129. 求根到叶子节点数字之和(通过)
思路:递归,前序遍历的应用
效率:100%
程序代码:
/**
* Definition for a binary tree node.
* struct TreeNode {
* int val;
* TreeNode *left;
* TreeNode *right;
* TreeNode(int x) : val(x), left(NULL), right(NULL) {}
* };
*/
class Solution {
public:
vector<int> result;
int sumNumbers(TreeNode* root) {
Haha(root,0);//这里是在使用函数
int sum = 0;
for (int e : result) {
sum += e;
}
return sum;
}
void Haha(TreeNode* root,int tmp) {
if (root == NULL) return;
else if (root->left == NULL && root->right == NULL) {
tmp = 10 * tmp + root->val;
result.push_back(tmp);
return;
}
else {
tmp = 10 * tmp + root->val;
Haha(root->left,tmp);
Haha(root->right,tmp);
}
}
};
130. 被围绕的区域(通过)
思路一:
1.扫描二维矩阵,遇到’o’开始执行遍历
2.遍历完成之后如果没有遇到在边界的点flag=0;如果遇到在边界的点flag=1
3.如果flag=0那么重两次遍历,貌似这两遍遍历还没有办法合二为一。
效率:16.42%
比我预想的好了很多了,之前预想按照我编的程序,效率可能连5%都不到。。。。
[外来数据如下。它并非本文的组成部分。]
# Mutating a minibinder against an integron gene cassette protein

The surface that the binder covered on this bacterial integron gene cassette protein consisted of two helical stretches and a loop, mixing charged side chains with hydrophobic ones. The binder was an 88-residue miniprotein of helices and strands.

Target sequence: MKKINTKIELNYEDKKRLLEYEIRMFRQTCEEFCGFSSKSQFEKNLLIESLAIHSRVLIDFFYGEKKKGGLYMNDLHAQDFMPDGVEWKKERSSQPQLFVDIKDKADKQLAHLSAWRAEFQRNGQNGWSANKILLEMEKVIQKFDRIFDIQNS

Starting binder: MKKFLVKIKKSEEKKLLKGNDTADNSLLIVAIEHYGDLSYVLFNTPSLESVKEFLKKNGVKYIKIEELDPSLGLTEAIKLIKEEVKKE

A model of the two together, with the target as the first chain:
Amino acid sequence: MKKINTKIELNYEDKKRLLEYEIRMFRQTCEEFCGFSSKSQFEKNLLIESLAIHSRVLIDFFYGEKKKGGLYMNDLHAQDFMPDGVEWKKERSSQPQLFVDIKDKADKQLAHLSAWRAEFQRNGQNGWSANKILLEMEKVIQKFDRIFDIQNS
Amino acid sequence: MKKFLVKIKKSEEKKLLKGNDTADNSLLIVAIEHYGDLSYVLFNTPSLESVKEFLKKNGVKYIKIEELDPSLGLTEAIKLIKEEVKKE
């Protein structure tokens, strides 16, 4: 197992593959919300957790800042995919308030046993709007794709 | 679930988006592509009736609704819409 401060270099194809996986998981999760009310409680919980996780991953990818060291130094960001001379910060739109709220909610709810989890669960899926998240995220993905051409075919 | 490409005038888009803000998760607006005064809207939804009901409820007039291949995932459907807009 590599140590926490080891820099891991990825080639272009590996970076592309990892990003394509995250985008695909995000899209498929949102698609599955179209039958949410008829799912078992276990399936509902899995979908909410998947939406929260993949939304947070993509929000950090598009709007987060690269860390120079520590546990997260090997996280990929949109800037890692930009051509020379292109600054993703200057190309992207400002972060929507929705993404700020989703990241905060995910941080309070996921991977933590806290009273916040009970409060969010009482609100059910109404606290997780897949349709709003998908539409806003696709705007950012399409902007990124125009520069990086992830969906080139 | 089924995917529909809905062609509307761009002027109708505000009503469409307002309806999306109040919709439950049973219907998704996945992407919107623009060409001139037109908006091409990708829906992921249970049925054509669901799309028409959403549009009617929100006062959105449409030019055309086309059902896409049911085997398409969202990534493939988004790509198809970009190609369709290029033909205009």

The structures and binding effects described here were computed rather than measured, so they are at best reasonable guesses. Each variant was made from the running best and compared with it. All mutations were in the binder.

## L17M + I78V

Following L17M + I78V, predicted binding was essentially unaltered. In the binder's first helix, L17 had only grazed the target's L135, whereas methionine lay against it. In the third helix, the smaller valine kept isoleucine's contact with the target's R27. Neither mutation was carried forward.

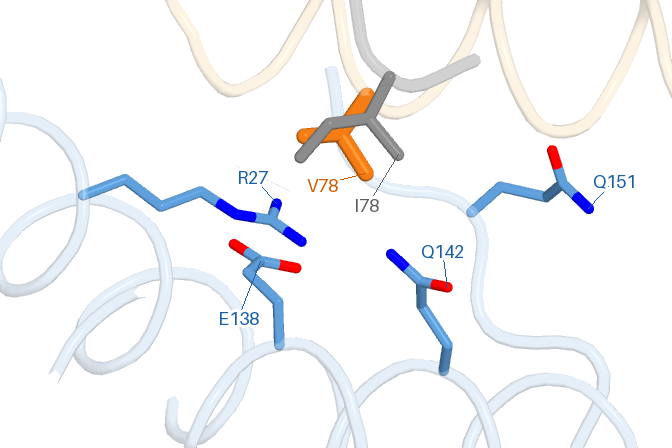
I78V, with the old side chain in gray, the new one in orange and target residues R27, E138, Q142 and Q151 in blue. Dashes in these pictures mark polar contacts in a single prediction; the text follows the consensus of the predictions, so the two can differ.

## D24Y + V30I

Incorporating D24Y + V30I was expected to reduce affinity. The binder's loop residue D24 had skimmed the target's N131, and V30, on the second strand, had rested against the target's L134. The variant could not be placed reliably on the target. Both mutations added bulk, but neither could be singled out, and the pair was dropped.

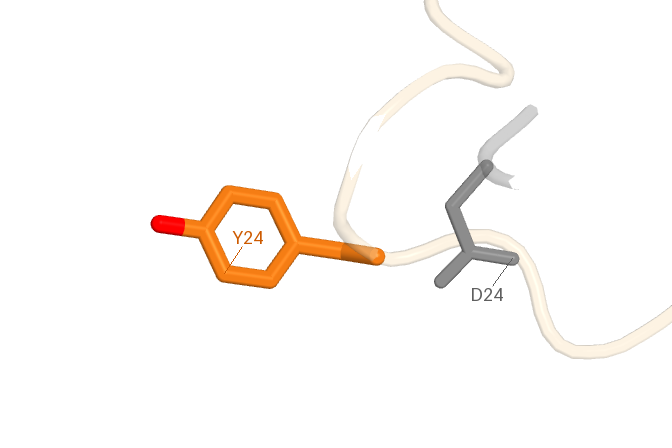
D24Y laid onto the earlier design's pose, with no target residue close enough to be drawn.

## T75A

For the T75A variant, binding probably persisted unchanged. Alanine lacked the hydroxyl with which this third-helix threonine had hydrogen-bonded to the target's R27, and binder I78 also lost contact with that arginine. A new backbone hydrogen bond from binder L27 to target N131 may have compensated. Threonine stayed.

毕竟使用了两边递归,感觉比较冗余
程序代码:
class Solution {
public:
vector<vector<int>> visited;
vector<int> vec;
int flag = 0;//这是一个标志位
void solve(vector<vector<char>>& board) {
int m = board.size();//行
if (m == 0) return;
int n = board[0].size();//列
for (int i = 0; i < m; i++) {
for (int j = 0; j < n; j++) {
vec.push_back(0);
}
visited.push_back(vec);
}
for (int i = 0; i < m; i++) {
for (int j = 0; j < n; j++) {
if (board[i][j] == 'O'&&visited[i][j] == 0) {
Haha(i, j, m, n, board);//遍历从这个点开始的'0'树,并根据是否符合条件来改变board
flag = 0;//在这里进行初始化
}
}
}
}
void Haha(int i, int j, int m, int n, vector<vector<char>>& board) {
Traverse(i, j, m, n, board);
if (flag == 0) {//更改那一棵树,感觉我这思路好麻烦啊
Change(i, j, m, n, board);
}
}
void Traverse(int i, int j, int m, int n, vector<vector<char>> &board) {
if (i < 0 || i >= m || j < 0 || j >= n)
return;
else {
if (board[i][j] == 'O'&&visited[i][j]==0) {
visited[i][j] = 1;
if (i == 0 || i == m-1 || j == 0 || j == n-1) flag = 1;
Traverse(i + 1, j, m, n, board);
Traverse(i, j + 1, m, n, board);
Traverse(i - 1, j, m, n, board);
Traverse(i, j - 1, m, n, board);
}
}
}
void Change(int i, int j, int m, int n, vector<vector<char>> &board) {
if (i < 0 || i >= m || j < 0 || j >= n) return;
else {
if (board[i][j] == 'O') {
board[i][j] = 'X';
Change(i + 1, j, m, n, board);
Change(i, j + 1, m, n, board);
Change(i - 1, j, m, n, board);
Change(i, j - 1, m, n, board);
}
}
}
};
思路二:
1、只扫描边界点,遇到’o’就开始遍历,遍历之后的点visited=1
2、最后扫描输入的二维向量,如果visited=0并且元素等于’‘o’,就把当前元素的值置为’‘X’。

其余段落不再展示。